4. Key Claim Construction Positions

• For the purposes of this IPR, Petitioner adopted the Patent Owner's broad claim constructions from parallel district court litigation, a position that was critical to the viability of Ground 3.
• "Brachytherapy" limitations: Petitioner argued these terms, consistent with the Patent Owner’s position, should be construed as names for the claimed objects and do not require the use of radioactive materials.
• "Target tissue" limitations: Petitioner likewise adopted the Patent Owner's position that this term does not require the implantation site to be the same as the drug's site of action, thereby encompassing contraceptive implants placed in an arm for systemic effect.

5. Key Technical Contentions (Beyond Claim Construction)

• Validity of Zamora as Prior Art: A significant portion of the petition was dedicated to preemptively arguing that Zamora is valid prior art under pre-AIA 35 U.S.C. §102(e). Petitioner asserted that Zamora is entitled to the earlier filing date of its provisional application because the claims of the Zamora patent are fully supported by the provisional’s disclosure. This technical-legal argument was central to establishing the patent-defeating effect of Zamora as asserted in Ground 2.

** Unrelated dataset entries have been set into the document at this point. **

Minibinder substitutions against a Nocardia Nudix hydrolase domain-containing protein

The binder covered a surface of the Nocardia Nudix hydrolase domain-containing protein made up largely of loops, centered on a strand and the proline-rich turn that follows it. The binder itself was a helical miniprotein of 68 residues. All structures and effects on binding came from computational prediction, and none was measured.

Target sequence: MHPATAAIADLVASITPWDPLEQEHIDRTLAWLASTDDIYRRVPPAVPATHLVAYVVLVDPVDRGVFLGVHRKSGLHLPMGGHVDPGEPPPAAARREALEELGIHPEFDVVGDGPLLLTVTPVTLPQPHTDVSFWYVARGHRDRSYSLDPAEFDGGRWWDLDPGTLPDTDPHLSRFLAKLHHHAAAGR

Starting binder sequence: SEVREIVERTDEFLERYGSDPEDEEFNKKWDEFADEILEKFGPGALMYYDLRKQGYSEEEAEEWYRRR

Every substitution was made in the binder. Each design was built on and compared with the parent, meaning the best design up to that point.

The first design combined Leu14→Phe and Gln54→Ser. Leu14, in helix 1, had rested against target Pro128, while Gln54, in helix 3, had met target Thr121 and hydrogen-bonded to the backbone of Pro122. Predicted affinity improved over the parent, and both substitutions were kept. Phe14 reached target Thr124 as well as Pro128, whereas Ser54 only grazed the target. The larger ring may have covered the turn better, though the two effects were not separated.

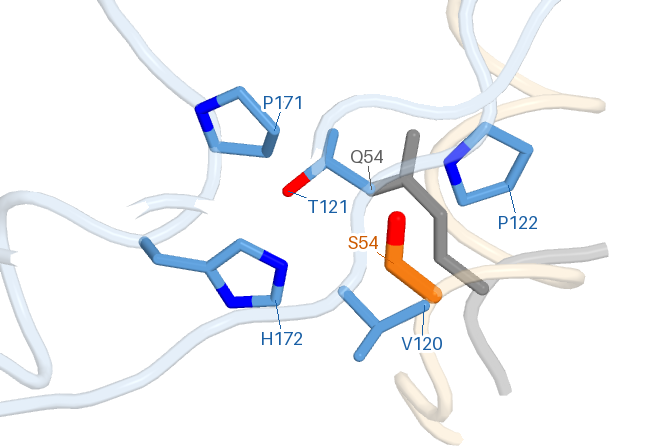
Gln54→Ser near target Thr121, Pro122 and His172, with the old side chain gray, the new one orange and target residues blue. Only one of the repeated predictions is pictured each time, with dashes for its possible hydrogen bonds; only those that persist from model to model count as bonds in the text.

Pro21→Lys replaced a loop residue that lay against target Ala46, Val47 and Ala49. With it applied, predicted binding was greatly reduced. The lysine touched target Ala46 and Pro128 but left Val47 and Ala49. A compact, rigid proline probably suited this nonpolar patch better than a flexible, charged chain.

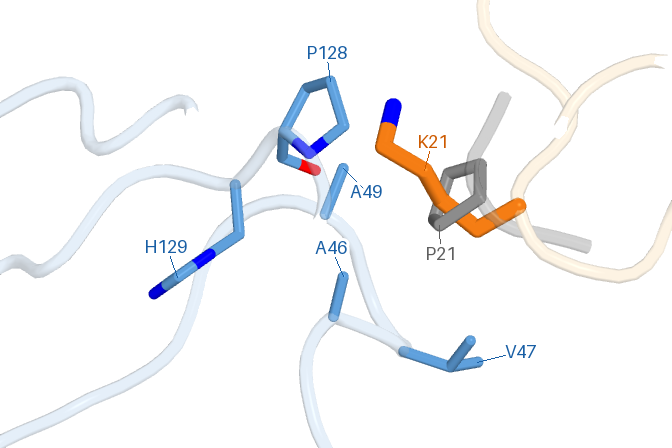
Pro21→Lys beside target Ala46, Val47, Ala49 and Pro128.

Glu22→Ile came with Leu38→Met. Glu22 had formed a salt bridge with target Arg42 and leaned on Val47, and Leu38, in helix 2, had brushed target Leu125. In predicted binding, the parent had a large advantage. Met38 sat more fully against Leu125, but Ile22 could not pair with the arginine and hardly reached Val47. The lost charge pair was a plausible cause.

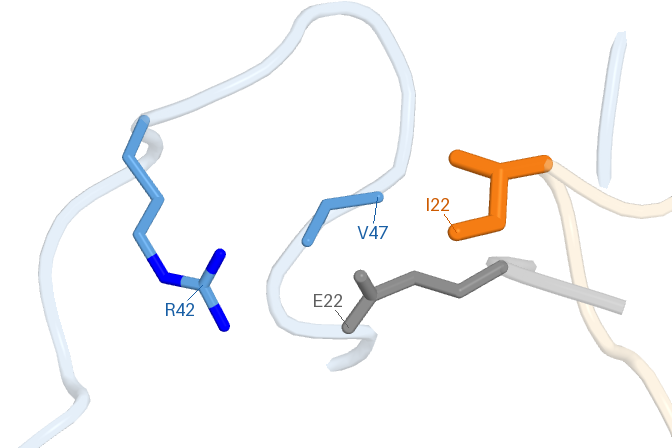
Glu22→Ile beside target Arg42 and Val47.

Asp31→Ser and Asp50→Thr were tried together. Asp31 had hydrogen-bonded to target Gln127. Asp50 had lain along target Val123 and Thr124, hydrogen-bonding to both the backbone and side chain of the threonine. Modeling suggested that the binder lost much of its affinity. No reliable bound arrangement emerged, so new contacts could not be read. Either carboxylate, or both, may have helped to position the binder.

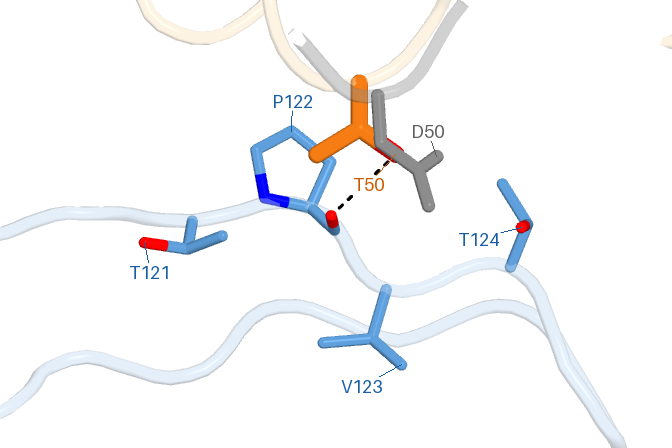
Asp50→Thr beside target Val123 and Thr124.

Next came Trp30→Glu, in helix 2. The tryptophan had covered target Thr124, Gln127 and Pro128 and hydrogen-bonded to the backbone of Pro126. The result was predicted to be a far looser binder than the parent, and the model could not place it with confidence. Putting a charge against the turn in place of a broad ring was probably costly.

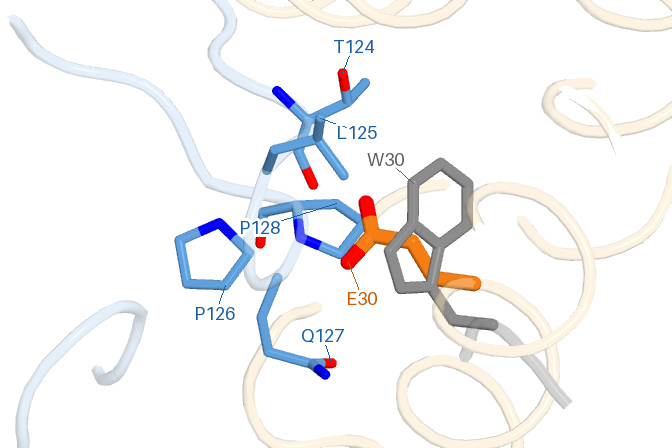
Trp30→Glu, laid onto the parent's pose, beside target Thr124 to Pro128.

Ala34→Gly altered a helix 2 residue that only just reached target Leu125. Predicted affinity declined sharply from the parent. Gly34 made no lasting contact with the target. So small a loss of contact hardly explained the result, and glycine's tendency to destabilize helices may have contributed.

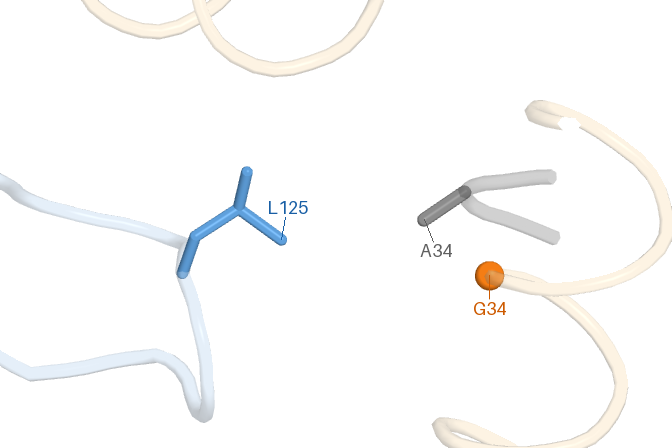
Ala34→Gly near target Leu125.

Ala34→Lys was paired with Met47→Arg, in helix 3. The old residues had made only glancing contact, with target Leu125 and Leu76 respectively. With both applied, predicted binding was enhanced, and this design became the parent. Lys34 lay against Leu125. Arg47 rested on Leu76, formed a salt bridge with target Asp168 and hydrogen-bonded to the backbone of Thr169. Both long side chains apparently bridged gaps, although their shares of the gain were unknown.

6. Arguments Regarding Discretionary Denial

• Petitioner argued that discretionary denial would be inappropriate because the asserted grounds were not cumulative and relied on prior art not considered during the original prosecution of the ’193 patent. It was noted that Crittenden and Schopflin were never cited during any related prosecution. While other references were cited in related applications, none of the proposed grounds were previously considered during prosecution of the ’193 patent itself, weighing against denial under §325(d).

7. Relief Requested

• Petitioner requested institution of an inter partes review and cancellation of claims 1-2 of the ’193 patent as unpatentable under 35 U.S.C. §§ 102 and 103.